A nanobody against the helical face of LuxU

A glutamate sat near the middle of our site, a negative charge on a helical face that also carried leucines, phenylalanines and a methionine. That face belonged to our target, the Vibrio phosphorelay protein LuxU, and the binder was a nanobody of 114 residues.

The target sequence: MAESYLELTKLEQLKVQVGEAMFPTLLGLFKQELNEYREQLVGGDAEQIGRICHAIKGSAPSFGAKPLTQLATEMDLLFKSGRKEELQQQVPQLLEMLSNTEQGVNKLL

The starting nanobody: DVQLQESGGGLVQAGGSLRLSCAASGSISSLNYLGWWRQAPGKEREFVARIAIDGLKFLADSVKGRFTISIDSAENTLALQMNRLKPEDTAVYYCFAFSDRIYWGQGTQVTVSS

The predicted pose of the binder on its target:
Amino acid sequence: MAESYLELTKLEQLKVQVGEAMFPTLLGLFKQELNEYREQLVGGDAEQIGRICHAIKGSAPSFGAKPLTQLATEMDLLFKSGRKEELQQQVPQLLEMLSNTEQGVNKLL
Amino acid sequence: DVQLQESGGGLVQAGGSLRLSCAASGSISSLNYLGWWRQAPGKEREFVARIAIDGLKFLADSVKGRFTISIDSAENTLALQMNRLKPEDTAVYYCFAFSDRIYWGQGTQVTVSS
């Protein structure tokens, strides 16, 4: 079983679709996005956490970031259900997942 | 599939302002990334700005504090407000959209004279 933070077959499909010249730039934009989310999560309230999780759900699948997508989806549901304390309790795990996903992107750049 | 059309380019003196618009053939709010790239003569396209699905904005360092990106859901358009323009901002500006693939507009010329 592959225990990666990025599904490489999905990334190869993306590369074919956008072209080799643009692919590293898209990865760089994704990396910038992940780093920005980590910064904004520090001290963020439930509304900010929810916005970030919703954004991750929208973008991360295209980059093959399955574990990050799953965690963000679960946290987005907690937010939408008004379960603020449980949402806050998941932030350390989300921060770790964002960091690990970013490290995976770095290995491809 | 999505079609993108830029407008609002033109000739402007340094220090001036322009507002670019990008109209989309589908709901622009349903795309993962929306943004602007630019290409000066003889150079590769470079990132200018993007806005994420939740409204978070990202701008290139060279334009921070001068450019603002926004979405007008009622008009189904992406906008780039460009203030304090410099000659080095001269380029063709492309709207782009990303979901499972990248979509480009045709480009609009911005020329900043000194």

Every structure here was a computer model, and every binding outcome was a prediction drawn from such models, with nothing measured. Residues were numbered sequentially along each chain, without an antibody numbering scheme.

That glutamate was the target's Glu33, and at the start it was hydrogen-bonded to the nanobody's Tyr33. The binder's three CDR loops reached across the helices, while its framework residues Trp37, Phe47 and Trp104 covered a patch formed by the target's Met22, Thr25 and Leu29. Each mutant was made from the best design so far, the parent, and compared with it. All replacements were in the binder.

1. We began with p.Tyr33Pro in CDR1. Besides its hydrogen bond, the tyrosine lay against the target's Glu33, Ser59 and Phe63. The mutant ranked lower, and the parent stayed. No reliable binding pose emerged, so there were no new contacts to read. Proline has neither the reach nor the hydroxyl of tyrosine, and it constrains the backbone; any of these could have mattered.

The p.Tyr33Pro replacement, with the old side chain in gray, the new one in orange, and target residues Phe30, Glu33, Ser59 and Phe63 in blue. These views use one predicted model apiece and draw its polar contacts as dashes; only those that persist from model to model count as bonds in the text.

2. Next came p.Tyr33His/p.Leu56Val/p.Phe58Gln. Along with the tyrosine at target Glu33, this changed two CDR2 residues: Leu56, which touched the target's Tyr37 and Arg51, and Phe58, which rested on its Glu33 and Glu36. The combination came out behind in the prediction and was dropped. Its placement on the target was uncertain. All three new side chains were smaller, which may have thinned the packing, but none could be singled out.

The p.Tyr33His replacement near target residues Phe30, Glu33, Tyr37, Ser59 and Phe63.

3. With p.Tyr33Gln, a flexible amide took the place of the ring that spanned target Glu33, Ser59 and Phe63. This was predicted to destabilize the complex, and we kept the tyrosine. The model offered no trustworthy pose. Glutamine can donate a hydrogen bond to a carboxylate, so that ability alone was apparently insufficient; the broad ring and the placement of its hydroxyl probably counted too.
○ ○ ○ ○ ○ ○ ○
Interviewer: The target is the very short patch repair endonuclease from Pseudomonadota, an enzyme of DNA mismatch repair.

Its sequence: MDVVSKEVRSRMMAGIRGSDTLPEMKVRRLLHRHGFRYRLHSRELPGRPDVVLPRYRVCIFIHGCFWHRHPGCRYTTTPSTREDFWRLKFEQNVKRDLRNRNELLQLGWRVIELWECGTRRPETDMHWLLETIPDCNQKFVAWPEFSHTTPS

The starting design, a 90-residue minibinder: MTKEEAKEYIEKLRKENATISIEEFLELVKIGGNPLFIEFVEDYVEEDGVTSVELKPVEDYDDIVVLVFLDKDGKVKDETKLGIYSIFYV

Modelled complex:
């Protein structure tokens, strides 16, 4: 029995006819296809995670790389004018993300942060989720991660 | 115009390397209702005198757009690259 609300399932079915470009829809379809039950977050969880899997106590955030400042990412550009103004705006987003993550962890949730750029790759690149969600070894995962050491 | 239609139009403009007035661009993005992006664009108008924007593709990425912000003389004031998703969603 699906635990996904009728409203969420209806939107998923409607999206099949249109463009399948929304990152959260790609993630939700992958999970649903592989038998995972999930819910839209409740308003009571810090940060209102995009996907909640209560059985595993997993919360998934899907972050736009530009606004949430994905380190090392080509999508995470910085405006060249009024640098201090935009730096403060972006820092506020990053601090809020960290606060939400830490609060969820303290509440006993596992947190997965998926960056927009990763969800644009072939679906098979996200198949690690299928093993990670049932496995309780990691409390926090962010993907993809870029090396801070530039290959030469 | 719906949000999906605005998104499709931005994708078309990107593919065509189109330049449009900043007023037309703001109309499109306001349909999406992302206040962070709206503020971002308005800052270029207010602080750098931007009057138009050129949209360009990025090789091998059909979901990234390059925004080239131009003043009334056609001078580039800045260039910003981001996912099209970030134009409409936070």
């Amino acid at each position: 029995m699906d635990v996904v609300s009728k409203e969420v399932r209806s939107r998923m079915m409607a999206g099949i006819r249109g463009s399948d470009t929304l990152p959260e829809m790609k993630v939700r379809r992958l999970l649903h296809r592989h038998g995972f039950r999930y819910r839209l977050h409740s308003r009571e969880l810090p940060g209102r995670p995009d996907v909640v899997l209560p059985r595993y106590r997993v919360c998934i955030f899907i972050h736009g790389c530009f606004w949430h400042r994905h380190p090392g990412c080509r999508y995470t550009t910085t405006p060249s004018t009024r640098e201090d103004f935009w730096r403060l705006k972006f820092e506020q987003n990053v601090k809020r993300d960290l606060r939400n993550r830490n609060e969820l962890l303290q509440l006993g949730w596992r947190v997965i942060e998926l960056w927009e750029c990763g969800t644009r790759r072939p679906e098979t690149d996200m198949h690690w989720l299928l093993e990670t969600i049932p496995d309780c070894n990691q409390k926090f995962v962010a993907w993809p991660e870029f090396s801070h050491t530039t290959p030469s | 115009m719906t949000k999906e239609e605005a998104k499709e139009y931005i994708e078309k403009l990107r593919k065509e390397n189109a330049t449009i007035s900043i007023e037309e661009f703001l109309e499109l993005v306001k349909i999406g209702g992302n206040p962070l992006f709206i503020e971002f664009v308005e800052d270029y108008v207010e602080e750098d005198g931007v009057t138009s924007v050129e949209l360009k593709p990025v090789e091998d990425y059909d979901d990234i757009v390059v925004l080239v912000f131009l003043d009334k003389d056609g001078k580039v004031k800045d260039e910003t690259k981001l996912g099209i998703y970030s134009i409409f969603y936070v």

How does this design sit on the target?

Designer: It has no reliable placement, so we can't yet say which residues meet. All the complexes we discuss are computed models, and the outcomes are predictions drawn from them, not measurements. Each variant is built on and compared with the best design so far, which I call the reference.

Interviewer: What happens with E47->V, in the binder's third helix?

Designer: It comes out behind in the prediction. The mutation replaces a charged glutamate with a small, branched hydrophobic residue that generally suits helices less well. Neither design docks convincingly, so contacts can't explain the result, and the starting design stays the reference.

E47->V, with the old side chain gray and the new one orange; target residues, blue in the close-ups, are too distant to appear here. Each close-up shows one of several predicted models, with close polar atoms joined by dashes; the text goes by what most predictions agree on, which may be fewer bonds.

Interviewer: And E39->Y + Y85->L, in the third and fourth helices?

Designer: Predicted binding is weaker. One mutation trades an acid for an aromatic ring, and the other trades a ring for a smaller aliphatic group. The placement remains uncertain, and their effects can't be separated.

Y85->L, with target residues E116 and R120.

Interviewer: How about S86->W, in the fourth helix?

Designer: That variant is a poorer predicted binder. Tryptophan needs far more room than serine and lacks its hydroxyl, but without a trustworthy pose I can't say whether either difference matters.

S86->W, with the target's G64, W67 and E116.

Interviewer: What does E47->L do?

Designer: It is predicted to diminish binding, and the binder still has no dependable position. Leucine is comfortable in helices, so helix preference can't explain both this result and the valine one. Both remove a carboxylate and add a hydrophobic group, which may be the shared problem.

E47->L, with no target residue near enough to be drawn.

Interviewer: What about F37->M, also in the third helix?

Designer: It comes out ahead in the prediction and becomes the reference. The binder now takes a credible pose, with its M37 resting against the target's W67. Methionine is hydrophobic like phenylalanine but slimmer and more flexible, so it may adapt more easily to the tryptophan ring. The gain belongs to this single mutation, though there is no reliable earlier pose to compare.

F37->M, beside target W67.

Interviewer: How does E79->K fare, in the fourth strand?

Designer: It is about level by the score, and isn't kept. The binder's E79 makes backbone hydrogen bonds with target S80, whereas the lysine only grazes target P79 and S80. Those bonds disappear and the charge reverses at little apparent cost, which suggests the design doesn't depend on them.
○ ○ ○ ○ ○ ○ ○
Task requirements ->
Give only the number of lines in the material above that hold the word "fourth".

Task response ->
3